We were meeting Benni and Don, two seasoned ice fishermen, ahead of us about a half hour.  Their tracks traversed the forest service trail.  At dawn, the light was flat, glasses were fogging up, and the wind blown drifts were hard to see.  Mike led on and we found the lake and our two fisher friends.  

Upon our arrival, augers drilled through the 8 inches of ice, water erupting upon the drills penetration.  A large spoon with holes is employed to remove the ice chunks and one then drops a lure, baited with stinky smelly sucker meat, down the hole to the bottom.  We were fishing about 20 feet down.  Then one jigs and waits.  And waits.  And waits.  Mike waited all day. 

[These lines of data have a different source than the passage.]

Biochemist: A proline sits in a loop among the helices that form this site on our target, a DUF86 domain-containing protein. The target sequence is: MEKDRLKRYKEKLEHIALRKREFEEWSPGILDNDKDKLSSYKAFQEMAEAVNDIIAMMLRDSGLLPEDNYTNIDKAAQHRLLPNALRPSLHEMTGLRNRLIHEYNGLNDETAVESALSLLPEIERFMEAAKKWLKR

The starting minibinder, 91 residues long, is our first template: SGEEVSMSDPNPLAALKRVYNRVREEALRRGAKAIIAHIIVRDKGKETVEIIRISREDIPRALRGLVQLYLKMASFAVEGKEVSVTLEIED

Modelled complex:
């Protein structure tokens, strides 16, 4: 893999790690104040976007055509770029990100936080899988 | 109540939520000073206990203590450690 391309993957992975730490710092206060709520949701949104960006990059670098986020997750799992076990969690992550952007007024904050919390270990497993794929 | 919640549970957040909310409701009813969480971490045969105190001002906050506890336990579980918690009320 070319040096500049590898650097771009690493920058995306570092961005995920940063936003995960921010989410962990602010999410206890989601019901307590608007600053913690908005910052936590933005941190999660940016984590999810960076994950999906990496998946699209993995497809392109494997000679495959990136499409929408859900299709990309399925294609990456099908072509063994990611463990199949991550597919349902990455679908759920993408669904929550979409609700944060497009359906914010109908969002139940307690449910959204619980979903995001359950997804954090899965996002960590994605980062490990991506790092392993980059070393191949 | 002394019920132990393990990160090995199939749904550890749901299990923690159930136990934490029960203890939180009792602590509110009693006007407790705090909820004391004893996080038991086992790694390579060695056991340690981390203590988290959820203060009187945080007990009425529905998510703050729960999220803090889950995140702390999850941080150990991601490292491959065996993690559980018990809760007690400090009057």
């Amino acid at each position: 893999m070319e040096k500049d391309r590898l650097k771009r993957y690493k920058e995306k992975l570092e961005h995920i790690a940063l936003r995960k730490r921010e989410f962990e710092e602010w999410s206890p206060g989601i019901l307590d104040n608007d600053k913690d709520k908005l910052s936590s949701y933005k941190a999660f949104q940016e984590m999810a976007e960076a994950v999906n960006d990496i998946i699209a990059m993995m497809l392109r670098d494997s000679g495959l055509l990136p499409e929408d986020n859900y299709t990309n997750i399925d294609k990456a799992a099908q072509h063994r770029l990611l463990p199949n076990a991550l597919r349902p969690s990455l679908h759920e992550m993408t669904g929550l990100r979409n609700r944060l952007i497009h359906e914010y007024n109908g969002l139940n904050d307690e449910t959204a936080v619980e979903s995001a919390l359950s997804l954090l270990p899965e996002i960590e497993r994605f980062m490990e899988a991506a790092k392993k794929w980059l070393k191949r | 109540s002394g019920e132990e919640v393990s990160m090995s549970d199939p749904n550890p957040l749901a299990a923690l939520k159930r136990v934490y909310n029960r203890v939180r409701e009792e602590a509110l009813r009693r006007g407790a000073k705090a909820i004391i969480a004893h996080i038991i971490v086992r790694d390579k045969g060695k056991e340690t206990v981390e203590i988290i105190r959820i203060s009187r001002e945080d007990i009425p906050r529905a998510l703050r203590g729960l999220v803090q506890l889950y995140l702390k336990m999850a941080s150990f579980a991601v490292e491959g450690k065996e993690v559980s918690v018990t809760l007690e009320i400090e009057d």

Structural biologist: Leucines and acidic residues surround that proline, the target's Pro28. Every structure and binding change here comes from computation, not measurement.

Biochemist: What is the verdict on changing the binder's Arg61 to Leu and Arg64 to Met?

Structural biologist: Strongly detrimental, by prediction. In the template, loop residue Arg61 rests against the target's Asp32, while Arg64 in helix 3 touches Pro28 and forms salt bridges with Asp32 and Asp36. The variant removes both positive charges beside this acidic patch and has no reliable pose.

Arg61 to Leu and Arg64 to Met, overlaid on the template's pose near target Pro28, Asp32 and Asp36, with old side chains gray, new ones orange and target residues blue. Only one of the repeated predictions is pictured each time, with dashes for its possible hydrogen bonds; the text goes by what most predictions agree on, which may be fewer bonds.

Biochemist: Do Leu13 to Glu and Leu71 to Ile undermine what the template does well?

The buzz of a fish hitting bait is an unmistakable feeling.  Sometimes the fish hits again.  Sometimes not.  

The morning stayed cold until, at last, the ice crystal fog blew off to a bluebird sky day, the sun warming our black gear.  The day turned glorious.  Benni caught a nice big fat lake trout (I canned this trout the next day).  Don kept getting hits.  I caught a pretty rainbow trout and turned it back to the black cold water through the hole.  Later, a lake trout would find my lure and be returned to the lake, none the worse for the event.  Mike kept waiting. 

Benni cooked up a hot burger for lunch.  That burger, slapped between a bun with ketchup and mustard was one of the finest lunches ever!  What a treat to be in the middle of nowhere on a cold February afternoon eating a hot burger.  

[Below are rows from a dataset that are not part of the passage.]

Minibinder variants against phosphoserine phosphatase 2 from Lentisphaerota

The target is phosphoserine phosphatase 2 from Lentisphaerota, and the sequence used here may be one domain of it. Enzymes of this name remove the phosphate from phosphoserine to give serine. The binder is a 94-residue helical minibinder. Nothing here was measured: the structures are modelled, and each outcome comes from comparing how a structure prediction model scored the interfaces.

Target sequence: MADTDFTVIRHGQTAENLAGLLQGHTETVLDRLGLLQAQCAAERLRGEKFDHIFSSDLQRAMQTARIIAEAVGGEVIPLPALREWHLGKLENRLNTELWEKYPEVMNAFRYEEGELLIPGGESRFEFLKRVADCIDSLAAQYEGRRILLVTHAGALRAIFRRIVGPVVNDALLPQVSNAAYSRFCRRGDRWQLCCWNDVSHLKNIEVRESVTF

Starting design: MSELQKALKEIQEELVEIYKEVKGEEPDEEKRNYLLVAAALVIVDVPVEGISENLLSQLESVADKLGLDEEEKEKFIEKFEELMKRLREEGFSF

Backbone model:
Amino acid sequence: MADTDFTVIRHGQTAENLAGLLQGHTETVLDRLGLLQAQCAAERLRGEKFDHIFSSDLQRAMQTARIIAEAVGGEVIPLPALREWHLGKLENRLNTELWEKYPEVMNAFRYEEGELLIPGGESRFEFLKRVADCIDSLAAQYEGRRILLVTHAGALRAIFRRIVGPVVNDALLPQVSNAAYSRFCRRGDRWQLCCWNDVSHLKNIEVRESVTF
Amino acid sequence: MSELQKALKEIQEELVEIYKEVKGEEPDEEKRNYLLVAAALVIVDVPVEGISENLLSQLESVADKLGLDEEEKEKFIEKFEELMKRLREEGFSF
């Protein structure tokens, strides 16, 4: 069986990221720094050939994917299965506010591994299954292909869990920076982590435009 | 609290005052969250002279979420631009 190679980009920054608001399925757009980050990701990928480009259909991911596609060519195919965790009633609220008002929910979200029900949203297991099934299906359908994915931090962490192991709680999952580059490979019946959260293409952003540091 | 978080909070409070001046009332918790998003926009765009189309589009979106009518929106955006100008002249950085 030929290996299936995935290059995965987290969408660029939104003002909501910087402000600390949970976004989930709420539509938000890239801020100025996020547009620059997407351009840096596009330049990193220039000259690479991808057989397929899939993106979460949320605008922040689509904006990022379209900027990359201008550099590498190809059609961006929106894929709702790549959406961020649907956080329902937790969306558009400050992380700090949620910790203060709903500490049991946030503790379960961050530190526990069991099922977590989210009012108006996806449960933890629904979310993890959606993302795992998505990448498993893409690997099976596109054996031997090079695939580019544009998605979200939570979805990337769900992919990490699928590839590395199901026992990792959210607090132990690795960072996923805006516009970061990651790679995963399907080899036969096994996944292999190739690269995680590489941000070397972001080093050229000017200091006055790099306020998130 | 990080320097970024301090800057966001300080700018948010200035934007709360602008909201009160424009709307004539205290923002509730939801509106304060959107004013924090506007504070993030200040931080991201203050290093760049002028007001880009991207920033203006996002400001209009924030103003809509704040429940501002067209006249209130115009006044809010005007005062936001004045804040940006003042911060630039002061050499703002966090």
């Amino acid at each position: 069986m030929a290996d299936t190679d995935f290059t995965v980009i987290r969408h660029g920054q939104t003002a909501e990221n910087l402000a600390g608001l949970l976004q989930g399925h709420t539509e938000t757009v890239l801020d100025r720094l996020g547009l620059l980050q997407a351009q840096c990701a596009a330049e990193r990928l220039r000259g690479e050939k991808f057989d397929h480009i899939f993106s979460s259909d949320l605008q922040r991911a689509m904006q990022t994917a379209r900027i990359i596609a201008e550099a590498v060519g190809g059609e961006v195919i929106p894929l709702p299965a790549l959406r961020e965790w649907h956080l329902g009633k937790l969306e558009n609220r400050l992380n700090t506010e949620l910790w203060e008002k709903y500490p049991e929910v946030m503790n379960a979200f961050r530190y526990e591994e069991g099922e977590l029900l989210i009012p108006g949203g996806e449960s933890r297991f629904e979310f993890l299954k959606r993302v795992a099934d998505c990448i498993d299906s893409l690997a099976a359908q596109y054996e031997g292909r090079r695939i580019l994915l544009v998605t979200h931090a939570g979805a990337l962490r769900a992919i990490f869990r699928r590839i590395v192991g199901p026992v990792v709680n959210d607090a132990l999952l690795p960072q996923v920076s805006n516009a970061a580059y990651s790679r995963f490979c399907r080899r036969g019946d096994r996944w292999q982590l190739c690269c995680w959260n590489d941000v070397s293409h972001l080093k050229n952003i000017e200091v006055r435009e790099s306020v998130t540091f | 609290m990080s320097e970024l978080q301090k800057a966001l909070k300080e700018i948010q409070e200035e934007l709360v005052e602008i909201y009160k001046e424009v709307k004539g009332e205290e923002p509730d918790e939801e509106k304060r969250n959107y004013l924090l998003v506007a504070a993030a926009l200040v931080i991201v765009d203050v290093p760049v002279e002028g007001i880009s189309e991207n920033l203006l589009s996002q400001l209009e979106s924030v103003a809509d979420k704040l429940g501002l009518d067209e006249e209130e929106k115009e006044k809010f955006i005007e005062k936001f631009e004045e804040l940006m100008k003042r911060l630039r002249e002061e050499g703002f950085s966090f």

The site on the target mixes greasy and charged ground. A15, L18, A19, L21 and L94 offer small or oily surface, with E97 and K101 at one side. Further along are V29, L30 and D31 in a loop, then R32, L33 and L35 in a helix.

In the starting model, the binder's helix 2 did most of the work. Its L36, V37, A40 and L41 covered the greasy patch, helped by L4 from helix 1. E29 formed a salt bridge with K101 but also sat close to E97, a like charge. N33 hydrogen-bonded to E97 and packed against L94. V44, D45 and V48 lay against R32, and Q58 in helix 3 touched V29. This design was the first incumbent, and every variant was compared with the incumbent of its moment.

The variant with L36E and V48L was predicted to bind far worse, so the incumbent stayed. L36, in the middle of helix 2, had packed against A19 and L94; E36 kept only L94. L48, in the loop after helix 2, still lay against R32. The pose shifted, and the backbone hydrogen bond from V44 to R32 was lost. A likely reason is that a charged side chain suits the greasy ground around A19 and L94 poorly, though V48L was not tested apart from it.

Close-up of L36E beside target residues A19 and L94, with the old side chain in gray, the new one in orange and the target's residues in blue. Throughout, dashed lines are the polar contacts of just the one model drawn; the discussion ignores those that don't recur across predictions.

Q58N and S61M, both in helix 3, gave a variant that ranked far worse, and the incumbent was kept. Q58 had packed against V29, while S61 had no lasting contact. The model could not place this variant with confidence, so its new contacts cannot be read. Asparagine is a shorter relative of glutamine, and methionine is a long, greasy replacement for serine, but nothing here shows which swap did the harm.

We rode around the lake, drilling holes here and there.  I learned that riding on slush isn't as frightening as it seems and none of us got stuck in the wet slopping watery snow.  The weight of the prior night's snowfall cracks the ice which causes the flood on top of the iced lake.  


We quit and packed up around 3:30pm and arrived home just at dusk after a long and full day. 

So why go ice fishing? 

To remember that you are still tough enough.  To ride a snowmachine in the early dawn light onto a lake covered in ice and be a bit terrified.  To look down into a black hole drilled in the ice and imagine fish biting your lure.  To feel the hit of a fish on your bait and then to feel the wiggle to get free.  To see the fish come out of the hole and onto the snow.  To release the fish back to her home. To eat the most delicious and memorable lunch.  To hang with friends.  To squint into the brilliant light bouncing off the dazzling snow.  To ride atop a lake covered in ice, cracked with the weight of snow, and flooded with water and not die.